一脸慈祥,满头银发,略带厚度的黑框眼镜,经年不变的蓝布袋教案包。行走在燕园六十余载的姜伯驹,一如他的专业,沉稳内敛。
他有着一大堆耀眼的头衔:国际知名拓扑学家、北京大学数学科学学院首任院长、中国科学院院士,还是首届“全国教书育人楷模”。可在他心中,所有这些,都抵不过学生口中一句亲切的“老师”。

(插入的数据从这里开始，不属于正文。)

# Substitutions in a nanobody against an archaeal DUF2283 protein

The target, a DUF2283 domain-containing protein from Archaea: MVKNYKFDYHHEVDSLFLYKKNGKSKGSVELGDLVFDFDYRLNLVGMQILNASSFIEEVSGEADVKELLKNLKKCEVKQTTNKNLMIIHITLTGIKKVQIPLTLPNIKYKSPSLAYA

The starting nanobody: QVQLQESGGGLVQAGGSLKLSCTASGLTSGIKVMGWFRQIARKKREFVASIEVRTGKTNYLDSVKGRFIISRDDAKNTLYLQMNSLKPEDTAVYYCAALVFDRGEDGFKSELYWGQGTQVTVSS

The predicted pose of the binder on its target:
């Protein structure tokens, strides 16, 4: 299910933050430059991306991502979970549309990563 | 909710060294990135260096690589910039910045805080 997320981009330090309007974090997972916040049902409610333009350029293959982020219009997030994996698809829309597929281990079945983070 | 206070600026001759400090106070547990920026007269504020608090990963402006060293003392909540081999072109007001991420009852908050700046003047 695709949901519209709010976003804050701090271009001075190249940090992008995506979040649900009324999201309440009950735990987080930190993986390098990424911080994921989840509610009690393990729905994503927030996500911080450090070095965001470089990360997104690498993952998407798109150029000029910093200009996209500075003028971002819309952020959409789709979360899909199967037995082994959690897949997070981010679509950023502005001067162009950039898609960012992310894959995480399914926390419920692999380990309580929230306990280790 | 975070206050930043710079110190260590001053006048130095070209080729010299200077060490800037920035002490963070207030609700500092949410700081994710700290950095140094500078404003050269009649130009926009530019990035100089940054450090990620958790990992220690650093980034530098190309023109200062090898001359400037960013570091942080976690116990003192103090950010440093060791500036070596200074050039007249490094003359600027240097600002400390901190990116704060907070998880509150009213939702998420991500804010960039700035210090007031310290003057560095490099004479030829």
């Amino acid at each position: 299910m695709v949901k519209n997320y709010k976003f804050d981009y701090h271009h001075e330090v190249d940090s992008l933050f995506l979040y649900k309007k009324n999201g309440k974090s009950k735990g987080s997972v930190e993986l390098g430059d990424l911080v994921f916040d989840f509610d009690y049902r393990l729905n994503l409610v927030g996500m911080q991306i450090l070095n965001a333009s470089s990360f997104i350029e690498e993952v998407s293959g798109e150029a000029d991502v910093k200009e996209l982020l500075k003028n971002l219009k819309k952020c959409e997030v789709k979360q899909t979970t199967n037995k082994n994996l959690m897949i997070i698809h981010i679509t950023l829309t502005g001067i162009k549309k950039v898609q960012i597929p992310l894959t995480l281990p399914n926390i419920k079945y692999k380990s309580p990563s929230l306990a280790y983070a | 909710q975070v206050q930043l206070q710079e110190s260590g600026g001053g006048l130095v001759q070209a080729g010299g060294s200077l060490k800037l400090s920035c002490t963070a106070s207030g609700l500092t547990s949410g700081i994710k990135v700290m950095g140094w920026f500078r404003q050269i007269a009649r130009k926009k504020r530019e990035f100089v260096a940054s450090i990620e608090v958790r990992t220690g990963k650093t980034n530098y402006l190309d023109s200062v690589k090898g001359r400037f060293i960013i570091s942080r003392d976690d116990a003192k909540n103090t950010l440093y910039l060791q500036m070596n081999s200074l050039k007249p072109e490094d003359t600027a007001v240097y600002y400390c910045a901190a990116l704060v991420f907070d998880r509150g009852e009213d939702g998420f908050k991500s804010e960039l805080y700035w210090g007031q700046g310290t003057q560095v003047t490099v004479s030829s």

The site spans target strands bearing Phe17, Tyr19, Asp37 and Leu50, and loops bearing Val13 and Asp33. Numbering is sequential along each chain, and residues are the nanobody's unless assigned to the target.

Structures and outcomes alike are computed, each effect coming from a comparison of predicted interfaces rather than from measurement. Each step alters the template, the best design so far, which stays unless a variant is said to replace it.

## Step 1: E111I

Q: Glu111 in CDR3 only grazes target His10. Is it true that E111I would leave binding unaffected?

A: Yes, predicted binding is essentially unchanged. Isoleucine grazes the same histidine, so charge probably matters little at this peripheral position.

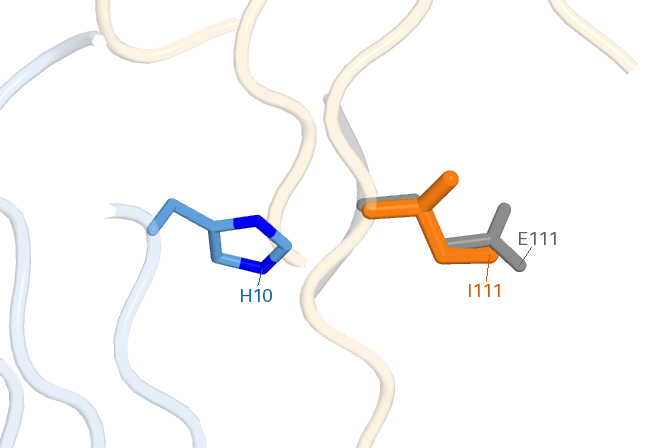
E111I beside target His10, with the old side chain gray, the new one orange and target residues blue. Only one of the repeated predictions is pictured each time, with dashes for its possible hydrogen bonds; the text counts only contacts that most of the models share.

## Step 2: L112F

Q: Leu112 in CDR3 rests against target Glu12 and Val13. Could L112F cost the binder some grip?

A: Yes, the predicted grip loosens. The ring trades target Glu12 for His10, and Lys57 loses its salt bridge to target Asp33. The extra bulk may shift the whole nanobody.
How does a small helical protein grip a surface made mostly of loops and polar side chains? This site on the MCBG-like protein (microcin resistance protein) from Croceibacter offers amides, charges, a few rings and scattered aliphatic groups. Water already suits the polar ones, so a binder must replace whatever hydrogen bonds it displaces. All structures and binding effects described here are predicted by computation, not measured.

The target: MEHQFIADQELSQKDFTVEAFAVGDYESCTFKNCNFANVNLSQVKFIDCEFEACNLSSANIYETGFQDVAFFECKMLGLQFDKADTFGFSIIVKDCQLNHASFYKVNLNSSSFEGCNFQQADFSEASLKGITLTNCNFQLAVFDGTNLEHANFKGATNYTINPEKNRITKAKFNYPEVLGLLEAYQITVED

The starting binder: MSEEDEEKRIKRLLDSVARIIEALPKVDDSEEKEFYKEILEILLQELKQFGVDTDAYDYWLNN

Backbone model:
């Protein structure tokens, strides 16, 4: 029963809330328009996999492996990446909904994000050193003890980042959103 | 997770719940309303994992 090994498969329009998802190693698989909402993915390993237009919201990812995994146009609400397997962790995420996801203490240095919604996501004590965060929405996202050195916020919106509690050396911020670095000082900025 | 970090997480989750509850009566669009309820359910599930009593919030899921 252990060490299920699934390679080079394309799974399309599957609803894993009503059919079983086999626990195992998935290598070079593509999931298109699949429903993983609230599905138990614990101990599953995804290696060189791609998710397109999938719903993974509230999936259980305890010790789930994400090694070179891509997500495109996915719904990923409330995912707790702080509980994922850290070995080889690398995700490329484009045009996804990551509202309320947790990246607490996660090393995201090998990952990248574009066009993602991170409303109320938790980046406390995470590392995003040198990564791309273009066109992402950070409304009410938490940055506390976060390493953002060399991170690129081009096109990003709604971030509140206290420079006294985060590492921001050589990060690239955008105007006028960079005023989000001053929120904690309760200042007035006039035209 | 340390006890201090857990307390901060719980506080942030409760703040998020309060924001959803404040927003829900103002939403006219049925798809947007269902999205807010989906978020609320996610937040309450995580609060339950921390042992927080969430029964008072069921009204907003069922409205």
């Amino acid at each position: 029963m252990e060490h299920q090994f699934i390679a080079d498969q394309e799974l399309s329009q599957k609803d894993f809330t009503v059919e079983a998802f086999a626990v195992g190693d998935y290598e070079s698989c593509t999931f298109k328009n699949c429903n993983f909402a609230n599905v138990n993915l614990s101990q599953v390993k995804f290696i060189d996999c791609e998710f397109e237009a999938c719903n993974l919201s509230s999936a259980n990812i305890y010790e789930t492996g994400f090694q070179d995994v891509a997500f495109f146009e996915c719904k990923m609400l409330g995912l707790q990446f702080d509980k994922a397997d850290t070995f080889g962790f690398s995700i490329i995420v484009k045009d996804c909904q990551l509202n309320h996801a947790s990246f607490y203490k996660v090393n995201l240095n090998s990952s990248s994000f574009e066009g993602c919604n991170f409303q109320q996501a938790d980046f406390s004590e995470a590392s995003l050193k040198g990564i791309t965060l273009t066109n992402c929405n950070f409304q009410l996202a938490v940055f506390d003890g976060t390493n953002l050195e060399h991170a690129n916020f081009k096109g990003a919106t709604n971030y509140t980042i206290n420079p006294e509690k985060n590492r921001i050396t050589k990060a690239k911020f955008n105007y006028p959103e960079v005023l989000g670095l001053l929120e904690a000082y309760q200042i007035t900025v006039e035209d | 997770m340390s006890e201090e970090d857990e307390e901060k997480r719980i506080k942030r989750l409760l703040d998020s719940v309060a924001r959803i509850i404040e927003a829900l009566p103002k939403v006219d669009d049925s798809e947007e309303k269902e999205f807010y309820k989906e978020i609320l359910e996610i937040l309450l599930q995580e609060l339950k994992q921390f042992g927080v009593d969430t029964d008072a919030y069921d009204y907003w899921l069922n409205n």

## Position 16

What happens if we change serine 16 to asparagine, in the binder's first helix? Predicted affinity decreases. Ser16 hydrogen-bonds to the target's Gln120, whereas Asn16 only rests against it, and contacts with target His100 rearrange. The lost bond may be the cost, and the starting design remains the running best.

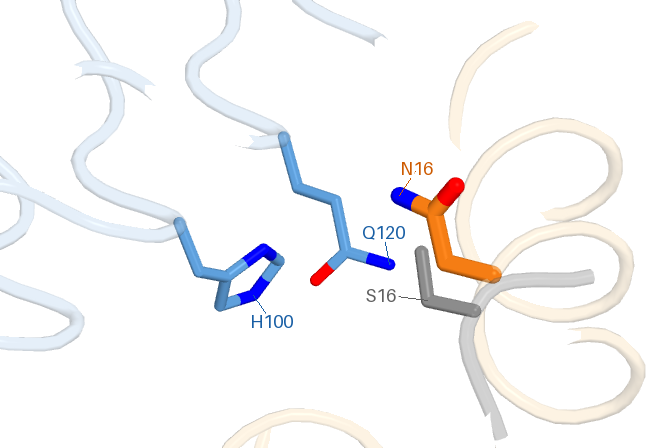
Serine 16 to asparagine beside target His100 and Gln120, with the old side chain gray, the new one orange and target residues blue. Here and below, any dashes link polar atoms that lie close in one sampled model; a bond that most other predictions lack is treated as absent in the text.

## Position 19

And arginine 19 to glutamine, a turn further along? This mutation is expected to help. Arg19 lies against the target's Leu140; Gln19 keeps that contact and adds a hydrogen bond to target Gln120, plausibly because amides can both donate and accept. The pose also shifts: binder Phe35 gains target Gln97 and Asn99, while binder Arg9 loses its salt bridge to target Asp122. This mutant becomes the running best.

“学生是我们的衣食父母。”生于数学世家,不到16岁就考入北京大学,师从著名数学家江泽涵,青年时便创立了著名的“姜子群”“姜空间”方法,这位一辈子扎在数学世界里的大家却始终强调自己的此生挚爱是讲台,“我的第一职责,就是教书和育人。”
“荣誉只是副产品”
姜伯驹所研究的拓扑学,是基础数学的基础。
“拓扑研究的是图形间本质的差别。比如,一个气球不论吹成瓶子的形状还是圆球的形状,在拓扑学来看,本质上都是一样的,但是一个圆球和一个轮胎,本质就不一样了。”只要一说到拓扑学,姜伯驹看惯了波澜的眼睛里总是闪着明亮的光。
这份对于数学的迷醉,与生俱来地浸润在姜伯驹的血液里。
姜伯驹出生于数学世家,父亲姜立夫是中国近代数学的开拓者之一,他创办了南开大学数学系,著名数学家陈省身与江泽涵都曾是他的学生。
1953年,还不到16岁的姜伯驹考入北京大学数学力学系。在学期间,他的成绩名列前茅,并两次被评为北京大学三好学生。留校任教后,他有幸成为著名数学家江泽涵先生的助手。1962年,25岁的姜伯驹便运用后来被通称为“姜群”的概念,打破了这一理论停滞多年的局面。成果于1964年发表后,立即引起国际同行的瞩目。1978年以后,他将不动点理论与低维拓扑学结合起来,全面解答了已有50年之久的“尼尔森不动点猜测”。1983年,姜伯驹成为当时北大最年轻的教授,他的专著《尼尔森不动点理论讲座》同年被美国数学会收入丛书出版,代表了当时不动点理论研究的水平。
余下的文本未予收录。